[Provided material]
☆ ☆ ☆ ☆ ☆ ☆ ☆

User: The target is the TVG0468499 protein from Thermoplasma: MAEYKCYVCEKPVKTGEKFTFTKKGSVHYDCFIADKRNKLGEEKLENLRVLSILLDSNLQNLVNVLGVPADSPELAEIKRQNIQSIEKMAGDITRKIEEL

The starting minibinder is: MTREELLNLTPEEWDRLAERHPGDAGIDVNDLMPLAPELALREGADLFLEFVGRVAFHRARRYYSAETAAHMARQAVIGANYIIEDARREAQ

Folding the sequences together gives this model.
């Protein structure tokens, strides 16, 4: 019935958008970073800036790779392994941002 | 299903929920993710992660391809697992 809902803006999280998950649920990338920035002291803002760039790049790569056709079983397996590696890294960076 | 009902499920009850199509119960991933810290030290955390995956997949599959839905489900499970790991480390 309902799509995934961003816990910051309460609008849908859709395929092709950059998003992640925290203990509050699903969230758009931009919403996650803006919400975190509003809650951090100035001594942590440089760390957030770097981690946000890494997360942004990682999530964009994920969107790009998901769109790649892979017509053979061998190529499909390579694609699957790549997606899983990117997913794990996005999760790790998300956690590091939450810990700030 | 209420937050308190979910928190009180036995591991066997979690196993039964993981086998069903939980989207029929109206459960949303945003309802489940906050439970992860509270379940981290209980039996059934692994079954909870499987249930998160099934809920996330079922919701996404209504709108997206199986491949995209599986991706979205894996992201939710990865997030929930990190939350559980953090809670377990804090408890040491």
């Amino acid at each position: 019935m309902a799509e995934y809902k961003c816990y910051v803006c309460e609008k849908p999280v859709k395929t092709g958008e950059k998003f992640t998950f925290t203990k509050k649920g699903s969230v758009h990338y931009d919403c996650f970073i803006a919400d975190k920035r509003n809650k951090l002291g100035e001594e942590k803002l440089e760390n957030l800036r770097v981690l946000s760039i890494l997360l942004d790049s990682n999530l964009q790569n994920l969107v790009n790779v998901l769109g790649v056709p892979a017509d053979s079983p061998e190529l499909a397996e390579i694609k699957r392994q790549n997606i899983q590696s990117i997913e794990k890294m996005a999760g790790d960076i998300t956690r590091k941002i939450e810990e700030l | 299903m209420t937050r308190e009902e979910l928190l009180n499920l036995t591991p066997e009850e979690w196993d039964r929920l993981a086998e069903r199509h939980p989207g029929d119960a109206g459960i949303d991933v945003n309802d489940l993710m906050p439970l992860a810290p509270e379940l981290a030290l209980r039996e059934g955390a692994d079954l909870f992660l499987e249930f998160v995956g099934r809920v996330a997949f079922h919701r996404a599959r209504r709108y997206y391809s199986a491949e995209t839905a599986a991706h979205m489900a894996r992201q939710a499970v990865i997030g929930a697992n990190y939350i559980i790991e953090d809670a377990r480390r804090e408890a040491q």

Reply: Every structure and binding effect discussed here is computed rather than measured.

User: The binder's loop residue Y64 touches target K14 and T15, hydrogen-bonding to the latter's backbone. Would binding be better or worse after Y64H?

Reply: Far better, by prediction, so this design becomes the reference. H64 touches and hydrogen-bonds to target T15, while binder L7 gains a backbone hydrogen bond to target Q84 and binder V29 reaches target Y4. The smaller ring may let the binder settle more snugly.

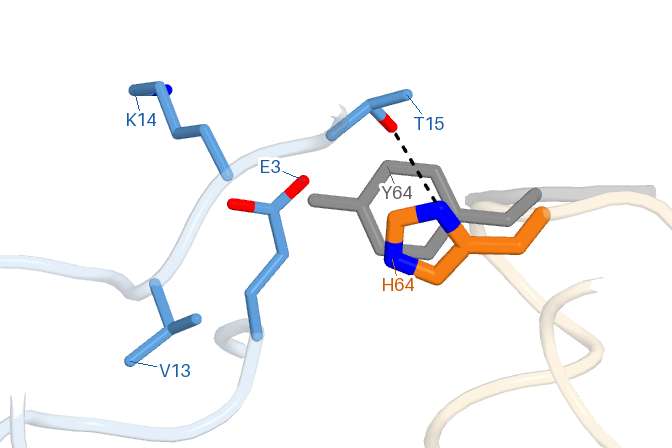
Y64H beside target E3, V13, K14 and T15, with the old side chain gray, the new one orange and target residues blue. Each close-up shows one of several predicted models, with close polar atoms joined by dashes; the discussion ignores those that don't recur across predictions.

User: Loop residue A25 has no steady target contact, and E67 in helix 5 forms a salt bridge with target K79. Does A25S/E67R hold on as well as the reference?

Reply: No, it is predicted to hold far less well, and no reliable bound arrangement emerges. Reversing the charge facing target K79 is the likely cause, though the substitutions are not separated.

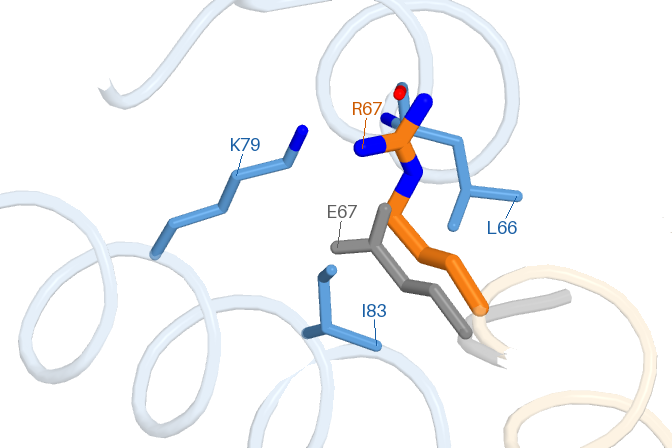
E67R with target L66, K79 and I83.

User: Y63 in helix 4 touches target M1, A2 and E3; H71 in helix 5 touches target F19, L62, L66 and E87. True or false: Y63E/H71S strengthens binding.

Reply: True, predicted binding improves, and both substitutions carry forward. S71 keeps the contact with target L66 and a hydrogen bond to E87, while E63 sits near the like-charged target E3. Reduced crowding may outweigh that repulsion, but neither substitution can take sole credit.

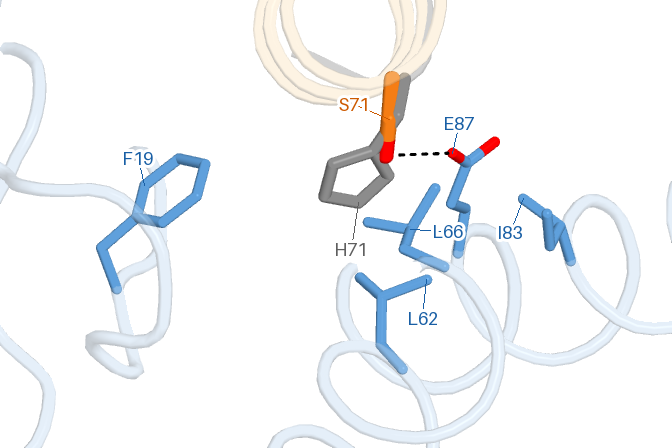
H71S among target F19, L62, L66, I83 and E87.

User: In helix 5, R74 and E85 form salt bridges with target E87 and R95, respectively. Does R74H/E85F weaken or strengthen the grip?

☆ ☆ ☆ ☆ ☆ ☆ ☆

[What is expected] Nothing but the lines from the line with "Reply: Every structure" through the last line of the data above should be printed, exactly as written and without pictures.

[Output]
Reply: Every structure and binding effect discussed here is computed rather than measured.

User: The binder's loop residue Y64 touches target K14 and T15, hydrogen-bonding to the latter's backbone. Would binding be better or worse after Y64H?

Reply: Far better, by prediction, so this design becomes the reference. H64 touches and hydrogen-bonds to target T15, while binder L7 gains a backbone hydrogen bond to target Q84 and binder V29 reaches target Y4. The smaller ring may let the binder settle more snugly.

Y64H beside target E3, V13, K14 and T15, with the old side chain gray, the new one orange and target residues blue. Each close-up shows one of several predicted models, with close polar atoms joined by dashes; the discussion ignores those that don't recur across predictions.

User: Loop residue A25 has no steady target contact, and E67 in helix 5 forms a salt bridge with target K79. Does A25S/E67R hold on as well as the reference?

Reply: No, it is predicted to hold far less well, and no reliable bound arrangement emerges. Reversing the charge facing target K79 is the likely cause, though the substitutions are not separated.

E67R with target L66, K79 and I83.

User: Y63 in helix 4 touches target M1, A2 and E3; H71 in helix 5 touches target F19, L62, L66 and E87. True or false: Y63E/H71S strengthens binding.

Reply: True, predicted binding improves, and both substitutions carry forward. S71 keeps the contact with target L66 and a hydrogen bond to E87, while E63 sits near the like-charged target E3. Reduced crowding may outweigh that repulsion, but neither substitution can take sole credit.

H71S among target F19, L62, L66, I83 and E87.

User: In helix 5, R74 and E85 form salt bridges with target E87 and R95, respectively. Does R74H/E85F weaken or strengthen the grip?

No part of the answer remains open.